In 1977, the FDA first announced its intention to withdraw the animal drug approvals - penicillin outright and the subtherapeutic use of tetracycline - citing microbial food safety concerns, but now the agency is planning to "focus its efforts for now on the potential for voluntary reform and the promotion of the judicious use of antimicrobials in the interest of public health," according to the notice.
FDA said in the notice that despite this action, the agency "remains concerned about the issue of antimicrobial resistance."
"Today's action should not be interpreted as a sign that FDA no longer has safety concerns or that FDA will not consider re-proposing withdrawal proceedings in the future, if necessary," said the notice.
"FDA has not ruled out the prospect of future regulatory action, either with respect to the antimicrobial new animal drugs covered by the 1977 NOOHs (Notice for Opportunity for Hearing) or any others."
The agency says it will focus on voluntary reforms and if that strategy "does not yield satisfactory results" the possibility of pursuing withdrawals is still on the table.
Maryn McKenna, public health journalist and author of Superbug, broke the story, which is likely to get lost in the holiday bustle.
"There is a lot of background to this, but here is the takeaway: For 34 years, the FDA has been contending that administering small doses of antibiotics to healthy animals is an inappropriate use of increasingly scarce drugs - a position in which it is supported by organizations as mainstream as the American Medical Association," wrote McKenna.
"With this withdrawal, it backs away from the actions it took to support that assertion -- which may indicate there will be no further government action on the issue until after the 2012 election."
Environmental groups dismayed
Environmental and consumer groups have condemned FDA’s move to renege on its long-held policy to regulate the use of human antibiotics in animal feed.
Critics say the U-turn, which comes amid the FDA's own stated concerns over food safety, is at odds with its obligations to protect the public.
The groups also criticised the timing of the announcement, which was made during the holiday season and disclosed only in the federal register.
The use of low doses of antibiotics in agricultural animal feed contributes to drug-resistant superbugs, according to food and health experts.
"It's dismaying, and obviously something they felt sheepish about, otherwise it wouldn't have been released this week," Michael Pollan, author of the Onmivore's Dilemma and Food Rules: An Eater's Manual, told the Guardian.
"When Margaret Hamburg became the head of the FDA, she indicated this was a high priority for them and that she realised how much of a problem the profligate use of antibiotics was.
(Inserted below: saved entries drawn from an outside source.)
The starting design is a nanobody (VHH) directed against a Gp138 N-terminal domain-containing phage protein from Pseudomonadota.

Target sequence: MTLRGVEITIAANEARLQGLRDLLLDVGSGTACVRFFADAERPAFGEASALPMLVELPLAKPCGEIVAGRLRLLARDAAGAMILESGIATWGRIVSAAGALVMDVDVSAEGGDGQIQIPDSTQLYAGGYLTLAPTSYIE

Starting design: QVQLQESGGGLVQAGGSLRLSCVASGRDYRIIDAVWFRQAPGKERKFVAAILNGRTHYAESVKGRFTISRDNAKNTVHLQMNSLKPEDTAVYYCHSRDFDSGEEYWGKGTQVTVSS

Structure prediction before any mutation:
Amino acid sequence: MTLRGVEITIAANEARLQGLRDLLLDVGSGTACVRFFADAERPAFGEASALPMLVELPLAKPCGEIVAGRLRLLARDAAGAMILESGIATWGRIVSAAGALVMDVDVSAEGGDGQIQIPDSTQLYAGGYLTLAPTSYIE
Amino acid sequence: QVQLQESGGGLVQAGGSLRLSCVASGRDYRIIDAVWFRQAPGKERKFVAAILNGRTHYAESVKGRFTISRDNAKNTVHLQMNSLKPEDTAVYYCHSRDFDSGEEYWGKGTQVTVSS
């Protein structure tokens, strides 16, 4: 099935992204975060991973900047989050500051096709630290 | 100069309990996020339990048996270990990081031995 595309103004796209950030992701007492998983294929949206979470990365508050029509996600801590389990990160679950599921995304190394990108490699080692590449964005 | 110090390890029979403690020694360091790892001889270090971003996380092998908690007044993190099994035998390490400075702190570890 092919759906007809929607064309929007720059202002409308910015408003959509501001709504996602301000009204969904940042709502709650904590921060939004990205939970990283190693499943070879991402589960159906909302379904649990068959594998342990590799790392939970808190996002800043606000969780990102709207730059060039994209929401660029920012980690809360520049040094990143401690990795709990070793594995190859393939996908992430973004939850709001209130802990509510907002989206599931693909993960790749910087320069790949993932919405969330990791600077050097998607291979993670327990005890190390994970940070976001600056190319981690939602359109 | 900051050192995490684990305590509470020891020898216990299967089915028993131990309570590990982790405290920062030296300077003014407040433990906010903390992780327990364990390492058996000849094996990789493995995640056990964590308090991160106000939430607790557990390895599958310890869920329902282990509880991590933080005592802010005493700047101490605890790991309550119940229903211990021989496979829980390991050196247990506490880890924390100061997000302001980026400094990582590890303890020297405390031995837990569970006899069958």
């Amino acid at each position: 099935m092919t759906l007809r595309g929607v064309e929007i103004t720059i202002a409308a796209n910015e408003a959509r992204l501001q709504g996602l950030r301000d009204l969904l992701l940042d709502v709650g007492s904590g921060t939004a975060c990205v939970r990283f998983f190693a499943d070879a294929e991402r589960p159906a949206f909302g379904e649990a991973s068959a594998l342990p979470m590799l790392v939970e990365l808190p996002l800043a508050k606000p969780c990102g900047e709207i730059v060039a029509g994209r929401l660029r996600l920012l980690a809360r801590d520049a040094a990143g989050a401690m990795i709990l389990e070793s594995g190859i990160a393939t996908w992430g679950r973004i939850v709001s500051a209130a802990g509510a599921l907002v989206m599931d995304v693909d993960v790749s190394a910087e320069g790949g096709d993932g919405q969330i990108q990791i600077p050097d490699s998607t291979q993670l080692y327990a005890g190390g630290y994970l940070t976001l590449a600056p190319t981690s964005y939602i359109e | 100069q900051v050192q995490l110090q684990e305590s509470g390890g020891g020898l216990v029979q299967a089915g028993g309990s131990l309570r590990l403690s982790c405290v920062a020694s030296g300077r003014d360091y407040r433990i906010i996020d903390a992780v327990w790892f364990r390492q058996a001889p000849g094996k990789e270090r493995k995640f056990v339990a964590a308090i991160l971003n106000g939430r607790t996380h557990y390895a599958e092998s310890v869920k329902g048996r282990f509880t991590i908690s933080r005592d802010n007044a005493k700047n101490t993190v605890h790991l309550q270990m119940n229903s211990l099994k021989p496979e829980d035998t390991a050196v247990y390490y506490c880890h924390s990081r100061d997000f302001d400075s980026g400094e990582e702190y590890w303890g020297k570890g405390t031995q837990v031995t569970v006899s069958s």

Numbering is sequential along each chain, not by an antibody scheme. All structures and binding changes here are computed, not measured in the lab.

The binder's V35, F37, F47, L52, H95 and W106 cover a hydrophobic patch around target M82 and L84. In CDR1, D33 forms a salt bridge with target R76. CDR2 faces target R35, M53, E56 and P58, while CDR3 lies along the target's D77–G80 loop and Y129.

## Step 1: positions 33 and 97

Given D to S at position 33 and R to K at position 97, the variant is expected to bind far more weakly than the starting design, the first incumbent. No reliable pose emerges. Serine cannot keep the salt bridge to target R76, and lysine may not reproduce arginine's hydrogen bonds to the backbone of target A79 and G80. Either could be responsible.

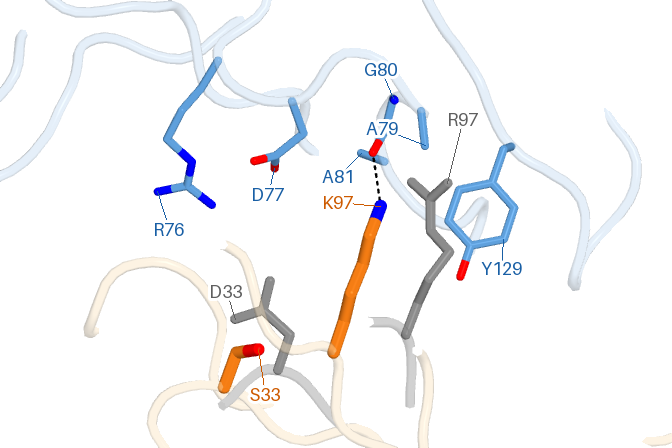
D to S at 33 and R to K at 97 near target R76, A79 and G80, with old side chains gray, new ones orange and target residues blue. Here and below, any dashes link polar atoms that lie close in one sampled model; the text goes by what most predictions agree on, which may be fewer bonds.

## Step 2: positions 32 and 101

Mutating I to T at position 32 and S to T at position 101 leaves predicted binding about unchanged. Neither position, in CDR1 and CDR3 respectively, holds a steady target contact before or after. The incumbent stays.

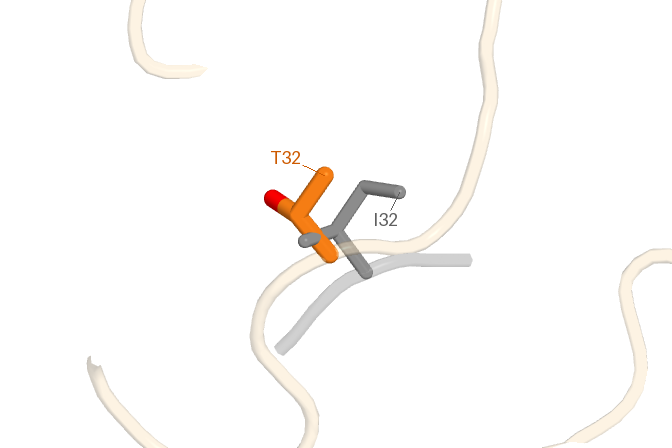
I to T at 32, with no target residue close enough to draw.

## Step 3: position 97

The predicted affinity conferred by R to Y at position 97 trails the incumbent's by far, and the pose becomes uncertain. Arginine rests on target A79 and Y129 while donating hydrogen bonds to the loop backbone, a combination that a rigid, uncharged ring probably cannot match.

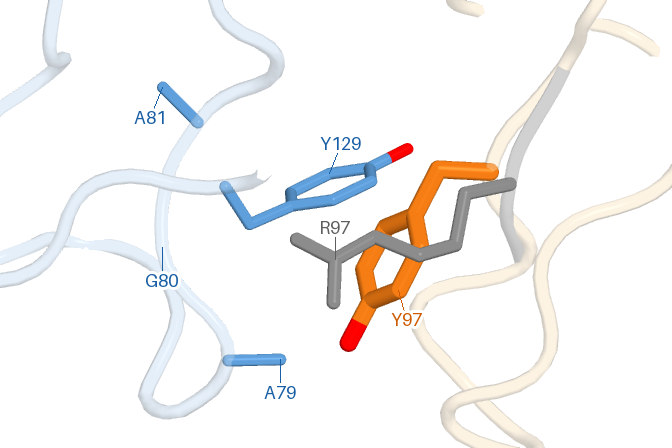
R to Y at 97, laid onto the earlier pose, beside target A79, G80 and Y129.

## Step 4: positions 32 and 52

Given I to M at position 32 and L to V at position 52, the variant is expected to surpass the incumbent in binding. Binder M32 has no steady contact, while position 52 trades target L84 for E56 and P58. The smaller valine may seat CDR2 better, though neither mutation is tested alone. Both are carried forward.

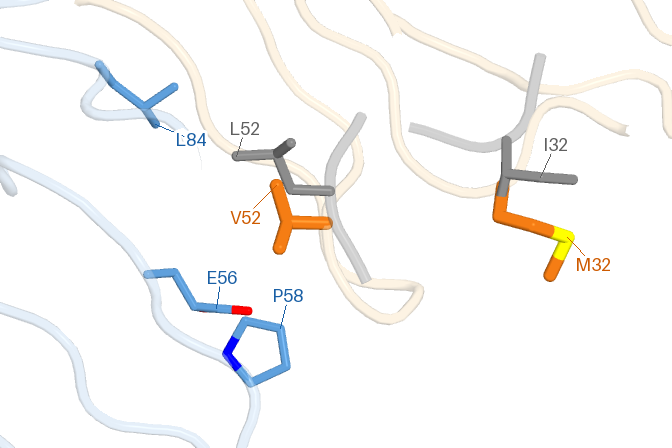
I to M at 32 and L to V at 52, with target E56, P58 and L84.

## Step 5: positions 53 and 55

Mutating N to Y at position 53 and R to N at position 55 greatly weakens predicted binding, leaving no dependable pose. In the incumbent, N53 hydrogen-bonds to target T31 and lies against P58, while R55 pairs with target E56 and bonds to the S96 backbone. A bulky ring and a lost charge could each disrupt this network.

She said she was going to treat this issue as if her hair was on fire. This isn't the way someone acts when their hair is on fire."
Pollan said there was "no question" that meat could be produced without human antibiotics, as the EU has already banned them.
The problem, said Pollan, boils down to a lack of political will in the face of powerful industry interests.
"There's a lot of corporate money in politics these days," he said. "Here you're going up against not just one powerful industry, but two. This administration has had enough trouble going after individual powerful industries. That they would prevail against two of them joined together was too much to hope for."
Avinash Kar, an attorney with the Natural Resources Defense Council (NRDC), described the move as a "step backwards" for the FDA.
Kar believes the move is an attempt to get around a lawsuit filed by the NRDC to force the FDA to withdraw approval for the practice of mixing human antibiotics into animal feed.
The lawsuit, filed in May, asked the court to declare that the FDA had violated federal law by failing to withdraw approval of using penicillin and tetracycline in animal feed when animal health is not at stake.
"This action by the FDA is a response to our lawsuit" said Kar. "The findings in 1977 were included in the notice for opportunity for a hearing, and they think they can get around the lawsuit by withdrawing the notices for opportunities for a hearing. But we will not allow the FDA to ignore public health."
In response to the FDA's reliance on voluntary regulations, Kar said: "We don't believe that the industry will voluntarily regulate itself, because for the last 33 years the approach has been voluntary and the use of antibiotics in livestock has not gone down but – based on estimates – has gone up."
Politicians also expressed dismay at the FDA's move. In a statement on her website, Democratic congresswoman Louise Slaughter, the author of the Preservation of Antibiotics for Medical Treatment Act (Pamta), a legislative framework aimed at tackling antibiotic resistance, she expressed her opinion.
"Every year, 100,000 Americans die from bacterial infections acquired in the hospital and this is just the tip of the iceberg. Seventy percent of these infections are resistant to drugs commonly used to treat them. I wonder how many lives could have been saved if these proposals were adopted in 1977 as they should have been.
"We need to get our head out of the sand and start taking public health advice from scientists rather than industry lobbyists."